魈顿时怔住了——自己也配得上魔神注视的价值吗。


“可是,我不明白……这是您的命令,您救我的意义,我的价值…不是要用在这里吗……?”


钟离怔怔地看着魈——原来曾经他是这样想的吗?


他亲手捧大的鹏鸟,好像什么也不怕,又好像什么也没怕过。


钟离不知道,魈那尚未经雨露滋润的心种,何时在荒芜之中漫开遍野,对他流露饱满的果实。


——钟离也没想到,原来他也有后悔的一天。


那些时候用意的眼神、曾经偷偷藏匿的背影,那时候,深沉透彻而无底的爱慕和期望,最终落陷于神的无情。

他恨自己的无情。


他多么想抱他,热拥着这么一只如堕深渊的孤鸟。


“帝君…?”魈见钟离不说话了,有些懵慌。“属下知错……职责全是我一人的,还请帝君不要怪罪他们……”

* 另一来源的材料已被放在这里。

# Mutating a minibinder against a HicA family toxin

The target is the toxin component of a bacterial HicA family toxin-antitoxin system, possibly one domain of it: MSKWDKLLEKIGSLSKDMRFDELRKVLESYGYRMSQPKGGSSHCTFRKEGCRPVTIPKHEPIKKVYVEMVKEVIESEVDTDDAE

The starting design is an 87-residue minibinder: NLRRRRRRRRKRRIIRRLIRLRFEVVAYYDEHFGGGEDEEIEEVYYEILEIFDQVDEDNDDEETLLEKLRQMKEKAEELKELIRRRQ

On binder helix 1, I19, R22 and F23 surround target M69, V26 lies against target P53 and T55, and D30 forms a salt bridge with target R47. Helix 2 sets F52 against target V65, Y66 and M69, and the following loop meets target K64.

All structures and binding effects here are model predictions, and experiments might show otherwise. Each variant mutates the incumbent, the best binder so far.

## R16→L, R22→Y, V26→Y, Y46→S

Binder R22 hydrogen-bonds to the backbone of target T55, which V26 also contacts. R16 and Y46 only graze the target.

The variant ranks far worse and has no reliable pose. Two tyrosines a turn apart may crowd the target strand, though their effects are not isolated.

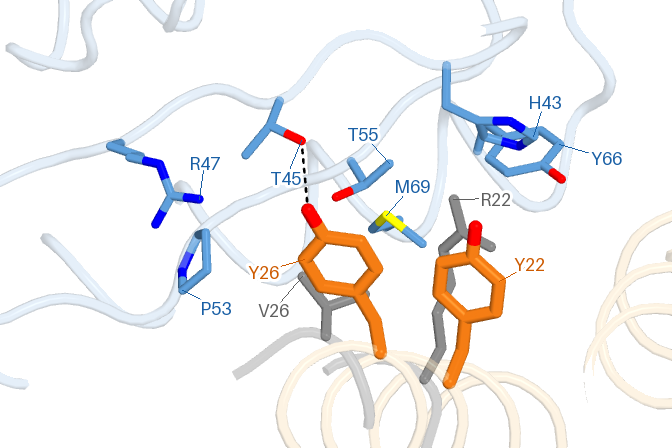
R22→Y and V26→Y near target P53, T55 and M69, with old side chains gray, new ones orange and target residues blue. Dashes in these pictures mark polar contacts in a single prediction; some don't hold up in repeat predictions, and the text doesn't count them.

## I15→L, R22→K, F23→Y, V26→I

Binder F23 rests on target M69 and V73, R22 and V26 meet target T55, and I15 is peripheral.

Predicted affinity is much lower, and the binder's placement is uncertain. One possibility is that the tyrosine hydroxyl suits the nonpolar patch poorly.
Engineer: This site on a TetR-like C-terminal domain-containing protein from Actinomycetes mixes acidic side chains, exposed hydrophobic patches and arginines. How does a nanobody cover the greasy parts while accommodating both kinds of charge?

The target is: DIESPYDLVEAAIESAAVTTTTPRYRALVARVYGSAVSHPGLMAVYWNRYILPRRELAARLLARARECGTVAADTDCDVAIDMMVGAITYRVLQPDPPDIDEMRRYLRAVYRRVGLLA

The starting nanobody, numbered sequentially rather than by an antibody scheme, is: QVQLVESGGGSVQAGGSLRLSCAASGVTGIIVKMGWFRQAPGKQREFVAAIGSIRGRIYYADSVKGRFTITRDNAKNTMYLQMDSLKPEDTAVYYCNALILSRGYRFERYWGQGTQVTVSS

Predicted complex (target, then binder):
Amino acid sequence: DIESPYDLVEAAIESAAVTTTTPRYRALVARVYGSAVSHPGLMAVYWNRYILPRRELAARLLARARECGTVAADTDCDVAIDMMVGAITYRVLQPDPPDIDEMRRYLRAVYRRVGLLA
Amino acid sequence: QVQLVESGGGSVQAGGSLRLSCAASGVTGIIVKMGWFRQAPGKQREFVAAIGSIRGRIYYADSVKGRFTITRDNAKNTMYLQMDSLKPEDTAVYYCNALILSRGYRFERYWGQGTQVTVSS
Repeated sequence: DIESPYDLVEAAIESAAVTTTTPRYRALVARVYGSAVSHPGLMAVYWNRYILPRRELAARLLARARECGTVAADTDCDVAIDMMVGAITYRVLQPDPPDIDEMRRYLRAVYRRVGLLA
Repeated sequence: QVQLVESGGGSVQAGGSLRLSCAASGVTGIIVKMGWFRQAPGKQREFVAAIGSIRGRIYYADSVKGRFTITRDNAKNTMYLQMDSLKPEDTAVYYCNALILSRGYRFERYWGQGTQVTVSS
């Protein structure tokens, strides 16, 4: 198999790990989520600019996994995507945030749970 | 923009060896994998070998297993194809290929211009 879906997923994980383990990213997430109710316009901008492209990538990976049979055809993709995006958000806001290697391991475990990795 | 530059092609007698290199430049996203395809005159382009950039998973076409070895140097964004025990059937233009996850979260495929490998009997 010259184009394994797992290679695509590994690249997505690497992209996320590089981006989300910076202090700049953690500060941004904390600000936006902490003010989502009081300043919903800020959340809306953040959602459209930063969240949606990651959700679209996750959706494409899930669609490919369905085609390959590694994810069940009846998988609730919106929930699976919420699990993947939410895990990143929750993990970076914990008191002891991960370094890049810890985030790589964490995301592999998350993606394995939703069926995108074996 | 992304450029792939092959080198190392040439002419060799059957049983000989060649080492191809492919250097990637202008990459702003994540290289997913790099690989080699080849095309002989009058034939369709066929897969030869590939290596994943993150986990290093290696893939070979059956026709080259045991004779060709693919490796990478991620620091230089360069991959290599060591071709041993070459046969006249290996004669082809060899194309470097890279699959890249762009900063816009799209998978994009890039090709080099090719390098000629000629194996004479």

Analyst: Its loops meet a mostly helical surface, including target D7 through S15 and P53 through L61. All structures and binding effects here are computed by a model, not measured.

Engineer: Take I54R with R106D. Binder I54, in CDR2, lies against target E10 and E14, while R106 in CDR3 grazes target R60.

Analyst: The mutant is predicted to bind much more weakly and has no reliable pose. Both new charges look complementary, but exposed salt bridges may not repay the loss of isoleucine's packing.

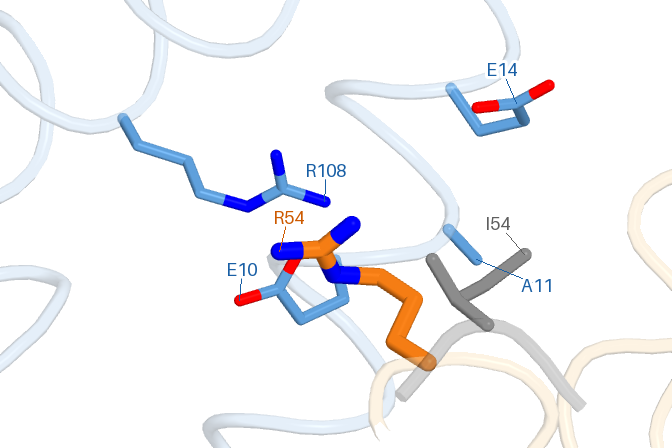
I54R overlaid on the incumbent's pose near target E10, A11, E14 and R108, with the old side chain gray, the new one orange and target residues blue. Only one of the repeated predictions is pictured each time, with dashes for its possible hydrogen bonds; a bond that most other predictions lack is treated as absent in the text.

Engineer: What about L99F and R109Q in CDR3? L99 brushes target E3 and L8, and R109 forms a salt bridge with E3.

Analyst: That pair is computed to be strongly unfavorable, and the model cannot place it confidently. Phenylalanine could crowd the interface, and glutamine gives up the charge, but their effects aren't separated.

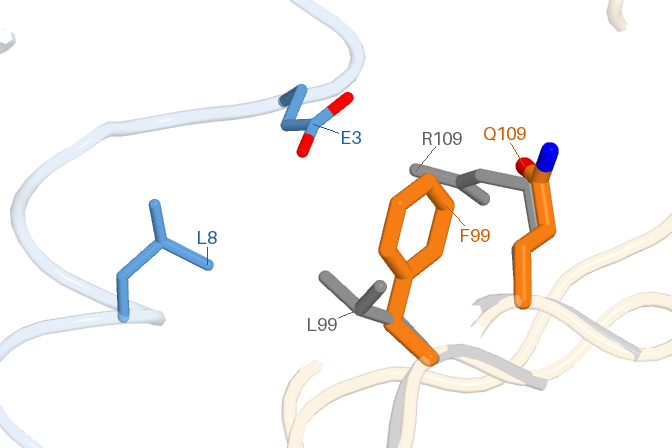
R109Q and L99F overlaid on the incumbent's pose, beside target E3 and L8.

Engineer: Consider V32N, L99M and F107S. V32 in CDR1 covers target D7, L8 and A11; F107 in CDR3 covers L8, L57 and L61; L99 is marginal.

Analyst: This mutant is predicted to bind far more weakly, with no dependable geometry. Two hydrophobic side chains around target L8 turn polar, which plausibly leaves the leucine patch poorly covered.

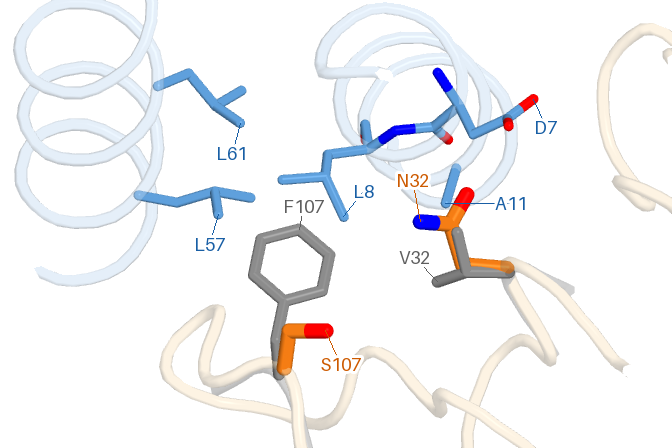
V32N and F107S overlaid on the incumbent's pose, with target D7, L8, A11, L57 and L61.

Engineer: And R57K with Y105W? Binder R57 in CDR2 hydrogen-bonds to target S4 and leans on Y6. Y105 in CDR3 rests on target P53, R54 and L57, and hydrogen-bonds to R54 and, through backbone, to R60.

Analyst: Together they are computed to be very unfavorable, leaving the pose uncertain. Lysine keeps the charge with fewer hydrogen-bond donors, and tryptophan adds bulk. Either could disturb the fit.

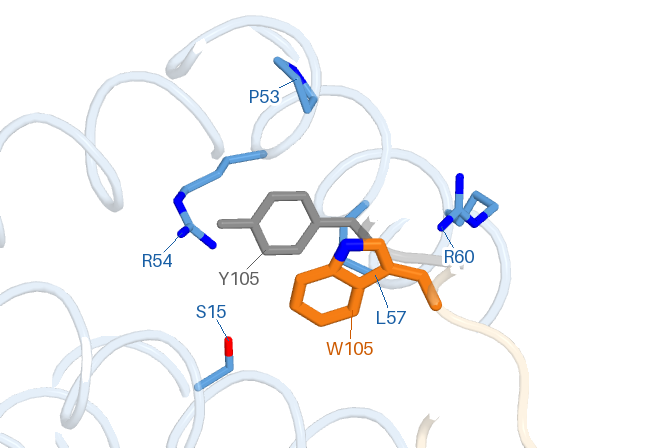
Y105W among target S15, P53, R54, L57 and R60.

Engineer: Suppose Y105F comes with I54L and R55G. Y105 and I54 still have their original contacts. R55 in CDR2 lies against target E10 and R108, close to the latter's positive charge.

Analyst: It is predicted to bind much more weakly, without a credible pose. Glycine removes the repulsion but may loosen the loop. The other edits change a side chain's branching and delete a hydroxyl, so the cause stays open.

“魈…”回神的钟离半愣后,马上拦住他下跪。“在我面前,无需多礼。”


魈先是愣了愣,又不解地凝视着钟离。

迷茫失措的琥珀眸里,填满的是黯淡无光的粹玉和半片余晖,还有隐隐约约被束缚的玻璃般的瞳心。


神明曾经怀中的小鸟,那双眼里本是澄澈无邪般的秋水。可在此刻,顿时幻化成浊雾和涩水,看不清,透不过。


原来他们之间的距离,也不过一指之间,却又遥不可及。


我那永远长不大的小鸟,囚于千里高空之上


“魈,我不知如何对你开口……但我希望的是你能够理解——你并非是被肆意妄为的,你本就属于自由,属于自己。重生的双翅不应该再被过去的倒影和怨魂杂念所禁锢,而是重回高空,将染上秽色的灵魂接受纯净的洗涤。”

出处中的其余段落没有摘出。